EXERCISE BRIEF:
Within the data below, copy each line where the string "acid" is found.

RECORDS TO PROCESS:
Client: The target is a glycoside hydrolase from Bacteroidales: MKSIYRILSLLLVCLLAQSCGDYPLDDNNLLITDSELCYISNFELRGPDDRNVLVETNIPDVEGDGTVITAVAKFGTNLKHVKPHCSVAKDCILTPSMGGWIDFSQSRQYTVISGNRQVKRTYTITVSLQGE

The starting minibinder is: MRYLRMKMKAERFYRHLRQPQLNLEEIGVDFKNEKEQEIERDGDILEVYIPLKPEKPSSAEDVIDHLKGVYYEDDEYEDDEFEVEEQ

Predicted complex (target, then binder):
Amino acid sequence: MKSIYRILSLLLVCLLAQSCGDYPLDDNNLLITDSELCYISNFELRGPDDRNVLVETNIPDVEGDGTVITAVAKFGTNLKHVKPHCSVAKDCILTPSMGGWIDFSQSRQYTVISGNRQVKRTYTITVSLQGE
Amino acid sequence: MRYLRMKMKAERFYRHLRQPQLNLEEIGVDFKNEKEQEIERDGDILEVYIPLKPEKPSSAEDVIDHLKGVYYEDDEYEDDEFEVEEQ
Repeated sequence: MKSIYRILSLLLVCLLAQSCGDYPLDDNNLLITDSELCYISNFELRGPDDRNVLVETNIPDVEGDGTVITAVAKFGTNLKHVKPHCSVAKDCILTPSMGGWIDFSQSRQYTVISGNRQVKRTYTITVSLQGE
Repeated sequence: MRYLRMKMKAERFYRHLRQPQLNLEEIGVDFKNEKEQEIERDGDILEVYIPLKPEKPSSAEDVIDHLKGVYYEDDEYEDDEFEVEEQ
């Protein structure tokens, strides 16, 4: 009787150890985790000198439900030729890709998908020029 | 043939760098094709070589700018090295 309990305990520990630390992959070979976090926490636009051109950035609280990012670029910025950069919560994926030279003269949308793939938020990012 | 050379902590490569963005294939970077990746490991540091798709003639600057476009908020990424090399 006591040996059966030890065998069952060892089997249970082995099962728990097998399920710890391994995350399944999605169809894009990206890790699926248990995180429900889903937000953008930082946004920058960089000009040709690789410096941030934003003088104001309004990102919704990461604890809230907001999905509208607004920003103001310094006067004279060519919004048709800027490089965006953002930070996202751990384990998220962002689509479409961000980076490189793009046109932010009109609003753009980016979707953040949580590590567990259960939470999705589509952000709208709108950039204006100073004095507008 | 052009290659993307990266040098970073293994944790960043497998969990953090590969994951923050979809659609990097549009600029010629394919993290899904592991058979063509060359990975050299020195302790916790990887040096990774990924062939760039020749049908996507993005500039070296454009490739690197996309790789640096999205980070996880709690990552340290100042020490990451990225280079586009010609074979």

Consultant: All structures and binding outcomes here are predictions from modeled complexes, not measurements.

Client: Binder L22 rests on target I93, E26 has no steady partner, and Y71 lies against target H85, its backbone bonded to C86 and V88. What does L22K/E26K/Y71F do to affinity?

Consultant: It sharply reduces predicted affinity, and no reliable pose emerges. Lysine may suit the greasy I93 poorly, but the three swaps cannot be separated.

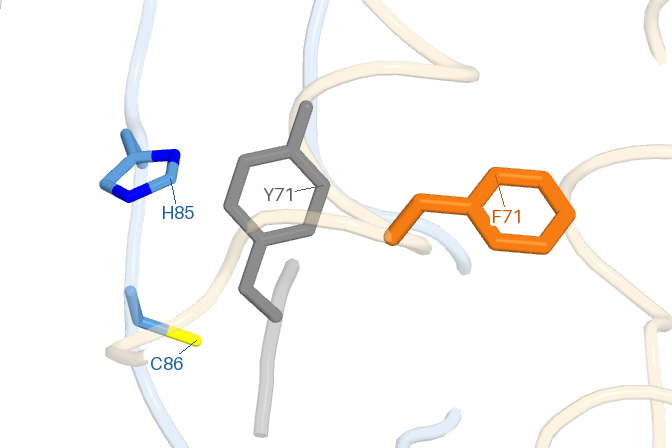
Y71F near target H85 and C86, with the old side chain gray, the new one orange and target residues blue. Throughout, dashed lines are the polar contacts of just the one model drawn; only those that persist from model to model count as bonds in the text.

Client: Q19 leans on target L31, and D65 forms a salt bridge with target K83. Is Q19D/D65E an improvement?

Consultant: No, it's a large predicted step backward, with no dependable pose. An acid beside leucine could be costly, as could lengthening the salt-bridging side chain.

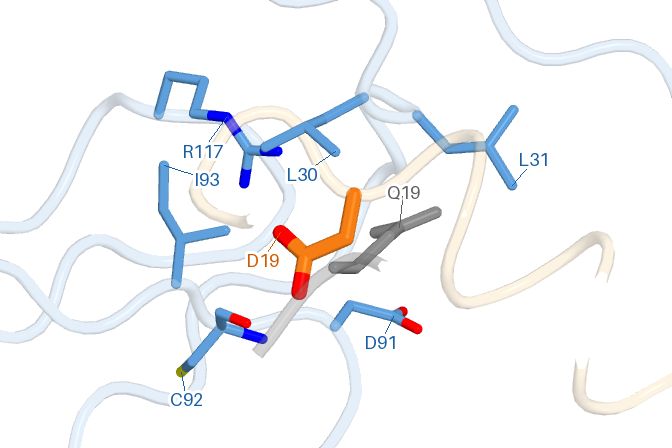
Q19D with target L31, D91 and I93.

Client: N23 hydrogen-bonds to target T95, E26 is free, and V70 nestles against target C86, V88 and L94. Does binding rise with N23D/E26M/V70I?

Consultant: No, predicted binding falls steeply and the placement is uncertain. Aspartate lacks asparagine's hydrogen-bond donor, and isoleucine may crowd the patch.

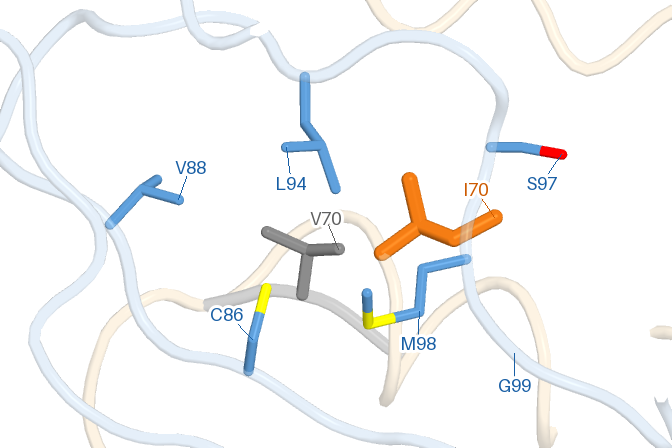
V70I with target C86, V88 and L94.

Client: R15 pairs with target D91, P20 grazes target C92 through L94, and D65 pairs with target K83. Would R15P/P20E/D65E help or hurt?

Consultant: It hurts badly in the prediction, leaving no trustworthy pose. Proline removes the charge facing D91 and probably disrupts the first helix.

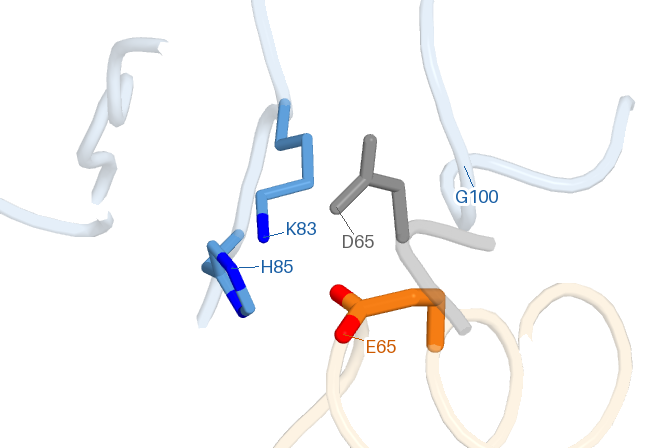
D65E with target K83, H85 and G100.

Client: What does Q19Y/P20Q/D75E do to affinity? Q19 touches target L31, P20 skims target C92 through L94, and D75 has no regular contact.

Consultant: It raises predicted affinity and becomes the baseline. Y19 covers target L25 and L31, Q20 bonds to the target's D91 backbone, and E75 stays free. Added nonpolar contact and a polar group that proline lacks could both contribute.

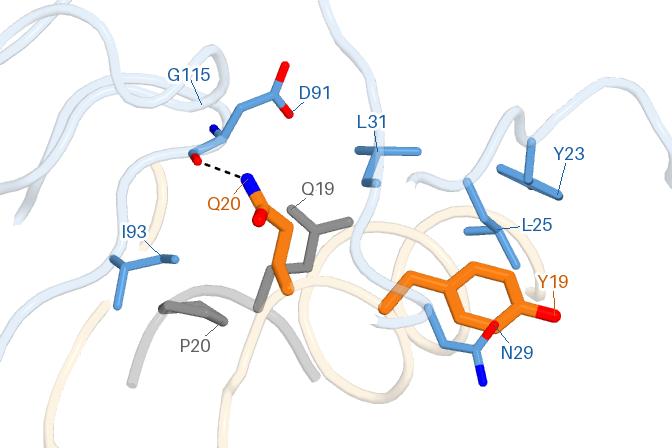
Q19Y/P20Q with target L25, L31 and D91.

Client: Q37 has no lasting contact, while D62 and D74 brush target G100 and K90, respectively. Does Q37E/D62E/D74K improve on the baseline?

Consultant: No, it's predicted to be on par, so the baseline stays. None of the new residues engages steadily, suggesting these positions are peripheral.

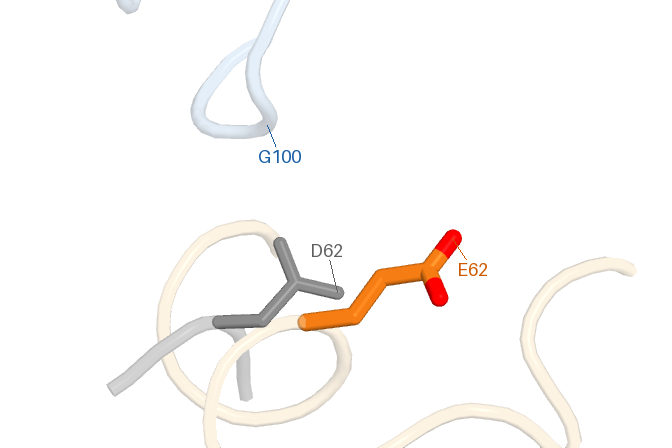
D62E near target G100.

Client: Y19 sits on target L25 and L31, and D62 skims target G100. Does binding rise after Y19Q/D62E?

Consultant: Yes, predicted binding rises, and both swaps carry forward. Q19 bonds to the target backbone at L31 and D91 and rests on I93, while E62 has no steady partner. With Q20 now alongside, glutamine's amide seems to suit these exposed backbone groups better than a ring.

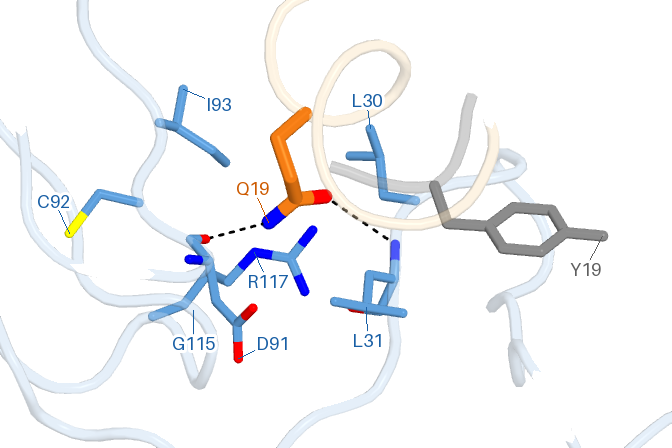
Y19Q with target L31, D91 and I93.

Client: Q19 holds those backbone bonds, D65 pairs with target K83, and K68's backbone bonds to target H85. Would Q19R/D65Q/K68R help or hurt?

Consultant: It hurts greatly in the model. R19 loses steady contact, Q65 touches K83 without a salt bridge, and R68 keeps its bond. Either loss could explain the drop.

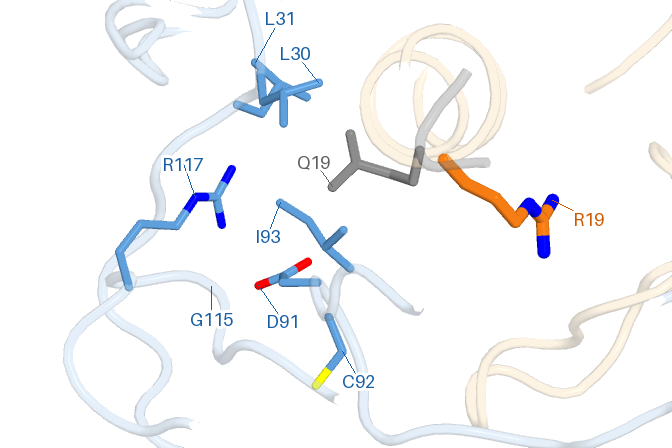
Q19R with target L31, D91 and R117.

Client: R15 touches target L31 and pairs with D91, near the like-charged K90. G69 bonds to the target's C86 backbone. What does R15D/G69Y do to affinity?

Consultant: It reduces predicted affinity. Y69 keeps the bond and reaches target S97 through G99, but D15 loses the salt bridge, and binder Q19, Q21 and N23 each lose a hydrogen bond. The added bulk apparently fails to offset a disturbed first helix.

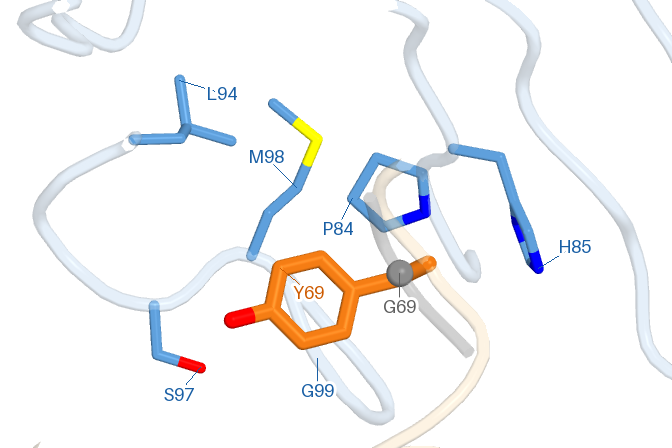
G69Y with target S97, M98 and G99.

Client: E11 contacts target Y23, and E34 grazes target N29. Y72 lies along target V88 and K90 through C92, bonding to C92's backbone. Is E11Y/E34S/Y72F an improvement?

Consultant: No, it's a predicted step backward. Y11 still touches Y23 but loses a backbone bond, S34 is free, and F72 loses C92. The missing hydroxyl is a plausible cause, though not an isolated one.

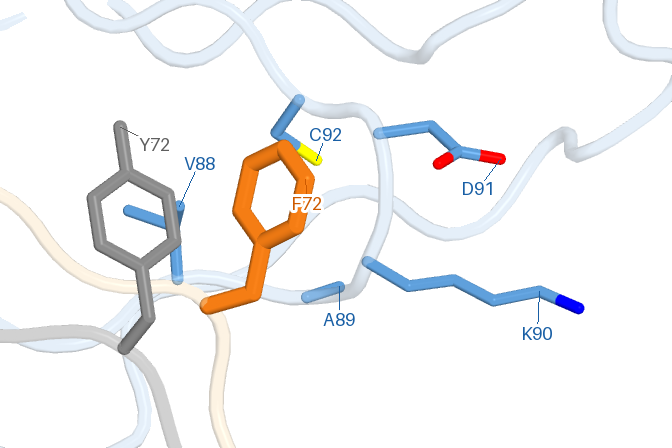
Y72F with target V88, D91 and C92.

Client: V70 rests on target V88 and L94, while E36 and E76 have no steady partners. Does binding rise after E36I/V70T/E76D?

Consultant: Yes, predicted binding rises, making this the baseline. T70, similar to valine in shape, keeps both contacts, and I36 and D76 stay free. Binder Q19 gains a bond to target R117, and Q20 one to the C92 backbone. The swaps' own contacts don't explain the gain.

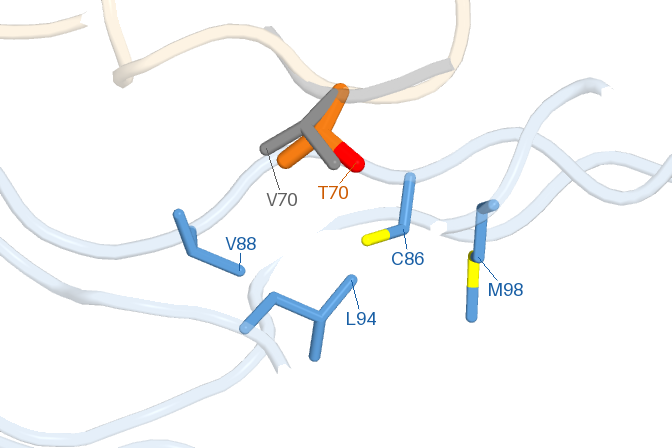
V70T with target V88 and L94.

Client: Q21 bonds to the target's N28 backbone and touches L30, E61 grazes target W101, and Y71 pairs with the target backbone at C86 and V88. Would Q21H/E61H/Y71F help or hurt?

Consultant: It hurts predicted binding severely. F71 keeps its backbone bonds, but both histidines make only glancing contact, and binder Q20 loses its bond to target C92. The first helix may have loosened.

SOLUTION BELOW:
Amino acid sequence: MKSIYRILSLLLVCLLAQSCGDYPLDDNNLLITDSELCYISNFELRGPDDRNVLVETNIPDVEGDGTVITAVAKFGTNLKHVKPHCSVAKDCILTPSMGGWIDFSQSRQYTVISGNRQVKRTYTITVSLQGE
Amino acid sequence: MRYLRMKMKAERFYRHLRQPQLNLEEIGVDFKNEKEQEIERDGDILEVYIPLKPEKPSSAEDVIDHLKGVYYEDDEYEDDEFEVEEQ
Consultant: No, it's a large predicted step backward, with no dependable pose. An acid beside leucine could be costly, as could lengthening the salt-bridging side chain.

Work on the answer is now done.